▸ Information shown

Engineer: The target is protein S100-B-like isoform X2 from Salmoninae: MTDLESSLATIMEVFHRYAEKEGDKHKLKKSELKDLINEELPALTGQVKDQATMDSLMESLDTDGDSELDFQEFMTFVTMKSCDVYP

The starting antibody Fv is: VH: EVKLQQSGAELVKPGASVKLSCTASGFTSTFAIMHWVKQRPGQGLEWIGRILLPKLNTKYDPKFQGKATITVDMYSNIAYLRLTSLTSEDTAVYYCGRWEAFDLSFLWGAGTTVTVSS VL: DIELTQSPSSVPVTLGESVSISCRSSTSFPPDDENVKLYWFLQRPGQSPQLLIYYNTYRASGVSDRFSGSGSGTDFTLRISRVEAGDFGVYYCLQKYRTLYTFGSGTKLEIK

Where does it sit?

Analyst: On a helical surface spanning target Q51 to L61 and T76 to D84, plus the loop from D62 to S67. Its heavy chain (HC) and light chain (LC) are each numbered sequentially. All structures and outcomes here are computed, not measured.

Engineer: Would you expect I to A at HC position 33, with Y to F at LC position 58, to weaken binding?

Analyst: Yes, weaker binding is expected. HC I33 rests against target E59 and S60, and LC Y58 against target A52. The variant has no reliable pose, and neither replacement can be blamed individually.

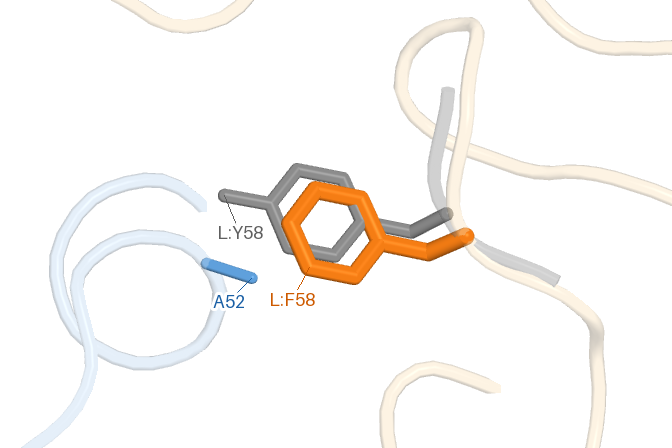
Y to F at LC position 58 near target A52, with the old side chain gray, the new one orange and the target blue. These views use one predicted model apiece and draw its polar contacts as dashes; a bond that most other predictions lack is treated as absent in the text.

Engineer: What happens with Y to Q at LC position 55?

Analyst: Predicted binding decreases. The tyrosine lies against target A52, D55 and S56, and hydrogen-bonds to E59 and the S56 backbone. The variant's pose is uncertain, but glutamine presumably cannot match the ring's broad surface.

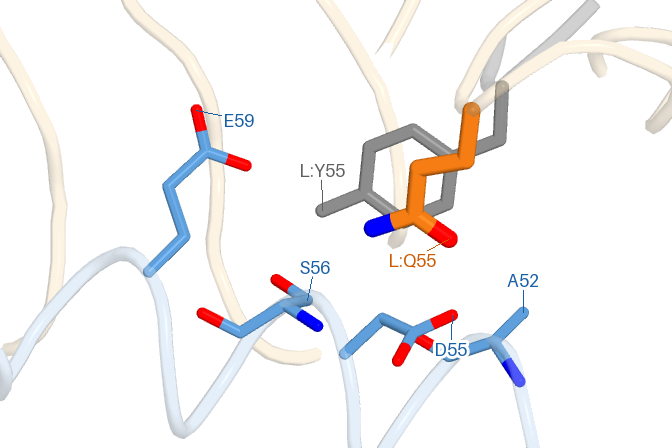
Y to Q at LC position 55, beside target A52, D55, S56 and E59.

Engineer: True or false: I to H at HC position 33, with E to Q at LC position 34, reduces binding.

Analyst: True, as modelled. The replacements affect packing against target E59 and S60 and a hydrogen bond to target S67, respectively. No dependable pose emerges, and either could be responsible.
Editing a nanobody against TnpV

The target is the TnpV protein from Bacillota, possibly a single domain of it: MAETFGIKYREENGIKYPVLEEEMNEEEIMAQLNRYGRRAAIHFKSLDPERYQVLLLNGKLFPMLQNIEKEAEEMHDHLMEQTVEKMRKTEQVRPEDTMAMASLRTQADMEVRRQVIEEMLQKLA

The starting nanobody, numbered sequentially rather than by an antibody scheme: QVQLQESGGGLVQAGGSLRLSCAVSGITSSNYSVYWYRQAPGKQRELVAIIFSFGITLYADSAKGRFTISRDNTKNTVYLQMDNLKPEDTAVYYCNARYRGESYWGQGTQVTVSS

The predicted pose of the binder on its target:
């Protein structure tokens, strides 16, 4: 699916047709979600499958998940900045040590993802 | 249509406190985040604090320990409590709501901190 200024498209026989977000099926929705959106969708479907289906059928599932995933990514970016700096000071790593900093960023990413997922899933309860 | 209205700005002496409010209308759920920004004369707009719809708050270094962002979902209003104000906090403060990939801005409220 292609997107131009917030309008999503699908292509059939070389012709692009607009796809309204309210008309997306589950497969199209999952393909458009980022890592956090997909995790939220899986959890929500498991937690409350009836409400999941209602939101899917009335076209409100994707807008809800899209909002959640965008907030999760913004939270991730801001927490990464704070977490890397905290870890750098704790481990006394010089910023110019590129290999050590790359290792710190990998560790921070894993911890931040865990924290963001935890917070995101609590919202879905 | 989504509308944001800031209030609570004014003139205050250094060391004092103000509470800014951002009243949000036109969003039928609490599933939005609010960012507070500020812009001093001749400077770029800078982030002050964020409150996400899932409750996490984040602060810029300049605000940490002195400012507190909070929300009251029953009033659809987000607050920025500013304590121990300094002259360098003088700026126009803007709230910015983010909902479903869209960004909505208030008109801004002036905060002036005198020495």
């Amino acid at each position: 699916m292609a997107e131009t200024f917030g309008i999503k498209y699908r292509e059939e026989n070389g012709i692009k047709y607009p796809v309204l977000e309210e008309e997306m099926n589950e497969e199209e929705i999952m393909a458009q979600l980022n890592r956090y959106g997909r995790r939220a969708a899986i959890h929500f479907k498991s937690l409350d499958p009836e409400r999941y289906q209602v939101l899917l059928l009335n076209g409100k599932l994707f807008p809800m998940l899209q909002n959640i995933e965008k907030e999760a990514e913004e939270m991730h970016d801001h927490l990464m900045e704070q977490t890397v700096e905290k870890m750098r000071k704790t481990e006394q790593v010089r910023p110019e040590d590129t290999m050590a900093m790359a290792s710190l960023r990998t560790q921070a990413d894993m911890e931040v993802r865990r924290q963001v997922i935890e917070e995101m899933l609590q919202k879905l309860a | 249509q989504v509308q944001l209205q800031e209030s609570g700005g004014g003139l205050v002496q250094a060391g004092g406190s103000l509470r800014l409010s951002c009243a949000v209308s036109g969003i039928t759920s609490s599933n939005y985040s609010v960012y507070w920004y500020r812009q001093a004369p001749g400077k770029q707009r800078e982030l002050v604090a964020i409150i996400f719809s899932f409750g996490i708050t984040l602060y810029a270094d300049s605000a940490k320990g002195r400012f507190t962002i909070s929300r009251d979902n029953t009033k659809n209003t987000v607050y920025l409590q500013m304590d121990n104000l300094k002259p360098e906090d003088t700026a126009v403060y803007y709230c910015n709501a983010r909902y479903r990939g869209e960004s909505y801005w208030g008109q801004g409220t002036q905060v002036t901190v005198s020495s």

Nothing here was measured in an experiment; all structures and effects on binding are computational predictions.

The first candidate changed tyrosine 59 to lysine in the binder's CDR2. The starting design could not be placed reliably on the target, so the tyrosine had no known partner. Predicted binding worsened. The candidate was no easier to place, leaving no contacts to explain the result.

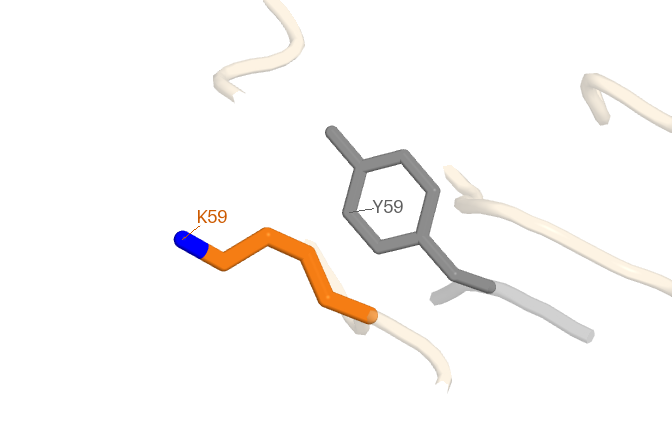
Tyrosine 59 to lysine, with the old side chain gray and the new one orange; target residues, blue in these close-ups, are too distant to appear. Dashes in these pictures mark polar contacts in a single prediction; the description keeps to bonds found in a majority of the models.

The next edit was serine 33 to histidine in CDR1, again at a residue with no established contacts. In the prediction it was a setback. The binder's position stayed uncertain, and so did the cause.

▸ Instructions to follow
Please make an exact copy of the lines above from the line with "The starting nanobody, numbered" through the line with "structure tokens, strides", both ends included.

▸ Final answer
The starting nanobody, numbered sequentially rather than by an antibody scheme: QVQLQESGGGLVQAGGSLRLSCAVSGITSSNYSVYWYRQAPGKQRELVAIIFSFGITLYADSAKGRFTISRDNTKNTVYLQMDNLKPEDTAVYYCNARYRGESYWGQGTQVTVSS

The predicted pose of the binder on its target:
């Protein structure tokens, strides 16, 4: 699916047709979600499958998940900045040590993802 | 249509406190985040604090320990409590709501901190 200024498209026989977000099926929705959106969708479907289906059928599932995933990514970016700096000071790593900093960023990413997922899933309860 | 209205700005002496409010209308759920920004004369707009719809708050270094962002979902209003104000906090403060990939801005409220 292609997107131009917030309008999503699908292509059939070389012709692009607009796809309204309210008309997306589950497969199209999952393909458009980022890592956090997909995790939220899986959890929500498991937690409350009836409400999941209602939101899917009335076209409100994707807008809800899209909002959640965008907030999760913004939270991730801001927490990464704070977490890397905290870890750098704790481990006394010089910023110019590129290999050590790359290792710190990998560790921070894993911890931040865990924290963001935890917070995101609590919202879905 | 989504509308944001800031209030609570004014003139205050250094060391004092103000509470800014951002009243949000036109969003039928609490599933939005609010960012507070500020812009001093001749400077770029800078982030002050964020409150996400899932409750996490984040602060810029300049605000940490002195400012507190909070929300009251029953009033659809987000607050920025500013304590121990300094002259360098003088700026126009803007709230910015983010909902479903869209960004909505208030008109801004002036905060002036005198020495």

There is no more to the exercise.